THE TASK
Set down all of the entries word for word, omitting the images they contain.

---+---

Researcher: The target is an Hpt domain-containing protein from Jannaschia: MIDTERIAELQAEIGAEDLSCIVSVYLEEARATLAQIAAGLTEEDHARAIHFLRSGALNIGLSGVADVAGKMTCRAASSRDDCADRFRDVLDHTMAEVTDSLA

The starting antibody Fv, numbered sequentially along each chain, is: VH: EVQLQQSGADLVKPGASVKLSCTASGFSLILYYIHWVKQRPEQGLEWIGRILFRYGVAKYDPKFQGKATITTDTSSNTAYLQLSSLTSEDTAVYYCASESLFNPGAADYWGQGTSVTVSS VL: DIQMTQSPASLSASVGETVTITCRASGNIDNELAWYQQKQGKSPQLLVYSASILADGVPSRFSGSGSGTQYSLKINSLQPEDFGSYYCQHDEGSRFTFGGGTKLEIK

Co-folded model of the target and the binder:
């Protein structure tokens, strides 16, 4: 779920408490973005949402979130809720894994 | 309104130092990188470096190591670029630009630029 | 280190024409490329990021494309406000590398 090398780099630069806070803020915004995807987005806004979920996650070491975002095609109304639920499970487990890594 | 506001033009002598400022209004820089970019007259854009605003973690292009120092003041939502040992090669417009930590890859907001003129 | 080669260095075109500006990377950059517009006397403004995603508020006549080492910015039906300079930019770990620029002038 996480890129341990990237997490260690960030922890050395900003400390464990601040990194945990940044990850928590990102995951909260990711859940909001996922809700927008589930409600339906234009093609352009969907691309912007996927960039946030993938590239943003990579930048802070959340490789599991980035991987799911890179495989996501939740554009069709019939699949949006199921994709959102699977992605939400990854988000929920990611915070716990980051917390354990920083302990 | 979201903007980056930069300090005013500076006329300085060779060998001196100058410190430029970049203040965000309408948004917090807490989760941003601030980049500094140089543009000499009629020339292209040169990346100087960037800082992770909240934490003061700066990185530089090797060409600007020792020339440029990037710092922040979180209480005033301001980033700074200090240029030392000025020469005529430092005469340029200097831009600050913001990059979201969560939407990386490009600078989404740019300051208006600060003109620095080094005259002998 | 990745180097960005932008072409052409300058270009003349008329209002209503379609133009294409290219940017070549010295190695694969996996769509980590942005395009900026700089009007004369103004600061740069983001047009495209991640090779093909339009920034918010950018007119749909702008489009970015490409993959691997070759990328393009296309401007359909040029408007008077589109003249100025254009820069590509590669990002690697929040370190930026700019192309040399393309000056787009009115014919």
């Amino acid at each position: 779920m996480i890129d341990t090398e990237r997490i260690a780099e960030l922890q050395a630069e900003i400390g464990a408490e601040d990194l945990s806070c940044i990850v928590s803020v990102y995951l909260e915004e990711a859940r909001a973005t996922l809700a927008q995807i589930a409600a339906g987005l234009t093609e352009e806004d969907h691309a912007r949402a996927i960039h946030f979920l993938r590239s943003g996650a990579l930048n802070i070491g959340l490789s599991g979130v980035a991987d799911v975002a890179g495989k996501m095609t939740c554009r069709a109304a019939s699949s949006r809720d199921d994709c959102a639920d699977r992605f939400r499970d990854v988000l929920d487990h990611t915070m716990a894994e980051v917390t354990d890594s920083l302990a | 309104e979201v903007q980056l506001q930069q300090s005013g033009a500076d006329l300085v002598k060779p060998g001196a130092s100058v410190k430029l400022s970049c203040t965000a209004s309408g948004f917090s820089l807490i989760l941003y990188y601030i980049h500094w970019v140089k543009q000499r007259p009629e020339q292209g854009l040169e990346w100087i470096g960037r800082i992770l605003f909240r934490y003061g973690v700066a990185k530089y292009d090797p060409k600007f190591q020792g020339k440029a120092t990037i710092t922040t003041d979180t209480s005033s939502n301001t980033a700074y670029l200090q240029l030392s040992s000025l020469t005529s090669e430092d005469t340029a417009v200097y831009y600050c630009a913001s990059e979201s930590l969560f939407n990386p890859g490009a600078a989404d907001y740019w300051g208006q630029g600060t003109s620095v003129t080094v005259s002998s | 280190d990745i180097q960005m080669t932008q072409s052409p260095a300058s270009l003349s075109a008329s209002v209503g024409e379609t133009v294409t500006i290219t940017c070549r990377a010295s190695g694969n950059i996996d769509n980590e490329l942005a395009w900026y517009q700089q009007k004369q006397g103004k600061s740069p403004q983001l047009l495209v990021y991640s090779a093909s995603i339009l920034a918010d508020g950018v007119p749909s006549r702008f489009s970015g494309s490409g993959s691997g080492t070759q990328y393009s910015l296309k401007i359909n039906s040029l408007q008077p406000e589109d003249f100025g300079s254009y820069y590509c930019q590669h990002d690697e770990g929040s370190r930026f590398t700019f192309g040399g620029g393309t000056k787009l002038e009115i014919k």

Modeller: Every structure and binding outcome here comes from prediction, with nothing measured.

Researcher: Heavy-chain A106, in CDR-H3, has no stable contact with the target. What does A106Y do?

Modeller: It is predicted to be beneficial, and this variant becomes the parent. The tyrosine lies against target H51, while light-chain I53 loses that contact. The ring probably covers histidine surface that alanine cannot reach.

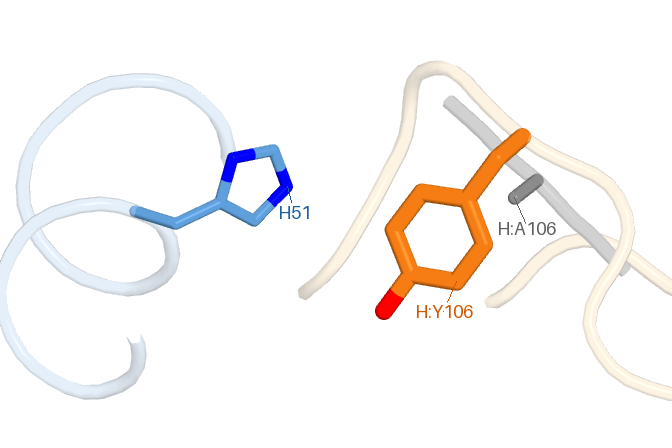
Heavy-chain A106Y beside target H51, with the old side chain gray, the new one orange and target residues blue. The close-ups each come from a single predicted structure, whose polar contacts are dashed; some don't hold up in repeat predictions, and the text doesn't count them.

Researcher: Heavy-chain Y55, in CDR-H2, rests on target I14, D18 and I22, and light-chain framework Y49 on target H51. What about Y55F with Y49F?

---+---

ANSWER SECTION
Researcher: The target is an Hpt domain-containing protein from Jannaschia: MIDTERIAELQAEIGAEDLSCIVSVYLEEARATLAQIAAGLTEEDHARAIHFLRSGALNIGLSGVADVAGKMTCRAASSRDDCADRFRDVLDHTMAEVTDSLA

The starting antibody Fv, numbered sequentially along each chain, is: VH: EVQLQQSGADLVKPGASVKLSCTASGFSLILYYIHWVKQRPEQGLEWIGRILFRYGVAKYDPKFQGKATITTDTSSNTAYLQLSSLTSEDTAVYYCASESLFNPGAADYWGQGTSVTVSS VL: DIQMTQSPASLSASVGETVTITCRASGNIDNELAWYQQKQGKSPQLLVYSASILADGVPSRFSGSGSGTQYSLKINSLQPEDFGSYYCQHDEGSRFTFGGGTKLEIK

Co-folded model of the target and the binder:
């Protein structure tokens, strides 16, 4: 779920408490973005949402979130809720894994 | 309104130092990188470096190591670029630009630029 | 280190024409490329990021494309406000590398 090398780099630069806070803020915004995807987005806004979920996650070491975002095609109304639920499970487990890594 | 506001033009002598400022209004820089970019007259854009605003973690292009120092003041939502040992090669417009930590890859907001003129 | 080669260095075109500006990377950059517009006397403004995603508020006549080492910015039906300079930019770990620029002038 996480890129341990990237997490260690960030922890050395900003400390464990601040990194945990940044990850928590990102995951909260990711859940909001996922809700927008589930409600339906234009093609352009969907691309912007996927960039946030993938590239943003990579930048802070959340490789599991980035991987799911890179495989996501939740554009069709019939699949949006199921994709959102699977992605939400990854988000929920990611915070716990980051917390354990920083302990 | 979201903007980056930069300090005013500076006329300085060779060998001196100058410190430029970049203040965000309408948004917090807490989760941003601030980049500094140089543009000499009629020339292209040169990346100087960037800082992770909240934490003061700066990185530089090797060409600007020792020339440029990037710092922040979180209480005033301001980033700074200090240029030392000025020469005529430092005469340029200097831009600050913001990059979201969560939407990386490009600078989404740019300051208006600060003109620095080094005259002998 | 990745180097960005932008072409052409300058270009003349008329209002209503379609133009294409290219940017070549010295190695694969996996769509980590942005395009900026700089009007004369103004600061740069983001047009495209991640090779093909339009920034918010950018007119749909702008489009970015490409993959691997070759990328393009296309401007359909040029408007008077589109003249100025254009820069590509590669990002690697929040370190930026700019192309040399393309000056787009009115014919």
């Amino acid at each position: 779920m996480i890129d341990t090398e990237r997490i260690a780099e960030l922890q050395a630069e900003i400390g464990a408490e601040d990194l945990s806070c940044i990850v928590s803020v990102y995951l909260e915004e990711a859940r909001a973005t996922l809700a927008q995807i589930a409600a339906g987005l234009t093609e352009e806004d969907h691309a912007r949402a996927i960039h946030f979920l993938r590239s943003g996650a990579l930048n802070i070491g959340l490789s599991g979130v980035a991987d799911v975002a890179g495989k996501m095609t939740c554009r069709a109304a019939s699949s949006r809720d199921d994709c959102a639920d699977r992605f939400r499970d990854v988000l929920d487990h990611t915070m716990a894994e980051v917390t354990d890594s920083l302990a | 309104e979201v903007q980056l506001q930069q300090s005013g033009a500076d006329l300085v002598k060779p060998g001196a130092s100058v410190k430029l400022s970049c203040t965000a209004s309408g948004f917090s820089l807490i989760l941003y990188y601030i980049h500094w970019v140089k543009q000499r007259p009629e020339q292209g854009l040169e990346w100087i470096g960037r800082i992770l605003f909240r934490y003061g973690v700066a990185k530089y292009d090797p060409k600007f190591q020792g020339k440029a120092t990037i710092t922040t003041d979180t209480s005033s939502n301001t980033a700074y670029l200090q240029l030392s040992s000025l020469t005529s090669e430092d005469t340029a417009v200097y831009y600050c630009a913001s990059e979201s930590l969560f939407n990386p890859g490009a600078a989404d907001y740019w300051g208006q630029g600060t003109s620095v003129t080094v005259s002998s | 280190d990745i180097q960005m080669t932008q072409s052409p260095a300058s270009l003349s075109a008329s209002v209503g024409e379609t133009v294409t500006i290219t940017c070549r990377a010295s190695g694969n950059i996996d769509n980590e490329l942005a395009w900026y517009q700089q009007k004369q006397g103004k600061s740069p403004q983001l047009l495209v990021y991640s090779a093909s995603i339009l920034a918010d508020g950018v007119p749909s006549r702008f489009s970015g494309s490409g993959s691997g080492t070759q990328y393009s910015l296309k401007i359909n039906s040029l408007q008077p406000e589109d003249f100025g300079s254009y820069y590509c930019q590669h990002d690697e770990g929040s370190r930026f590398t700019f192309g040399g620029g393309t000056k787009l002038e009115i014919k």

Modeller: Every structure and binding outcome here comes from prediction, with nothing measured.

Researcher: Heavy-chain A106, in CDR-H3, has no stable contact with the target. What does A106Y do?

Modeller: It is predicted to be beneficial, and this variant becomes the parent. The tyrosine lies against target H51, while light-chain I53 loses that contact. The ring probably covers histidine surface that alanine cannot reach.

Heavy-chain A106Y beside target H51, with the old side chain gray, the new one orange and target residues blue. The close-ups each come from a single predicted structure, whose polar contacts are dashed; some don't hold up in repeat predictions, and the text doesn't count them.

Researcher: Heavy-chain Y55, in CDR-H2, rests on target I14, D18 and I22, and light-chain framework Y49 on target H51. What about Y55F with Y49F?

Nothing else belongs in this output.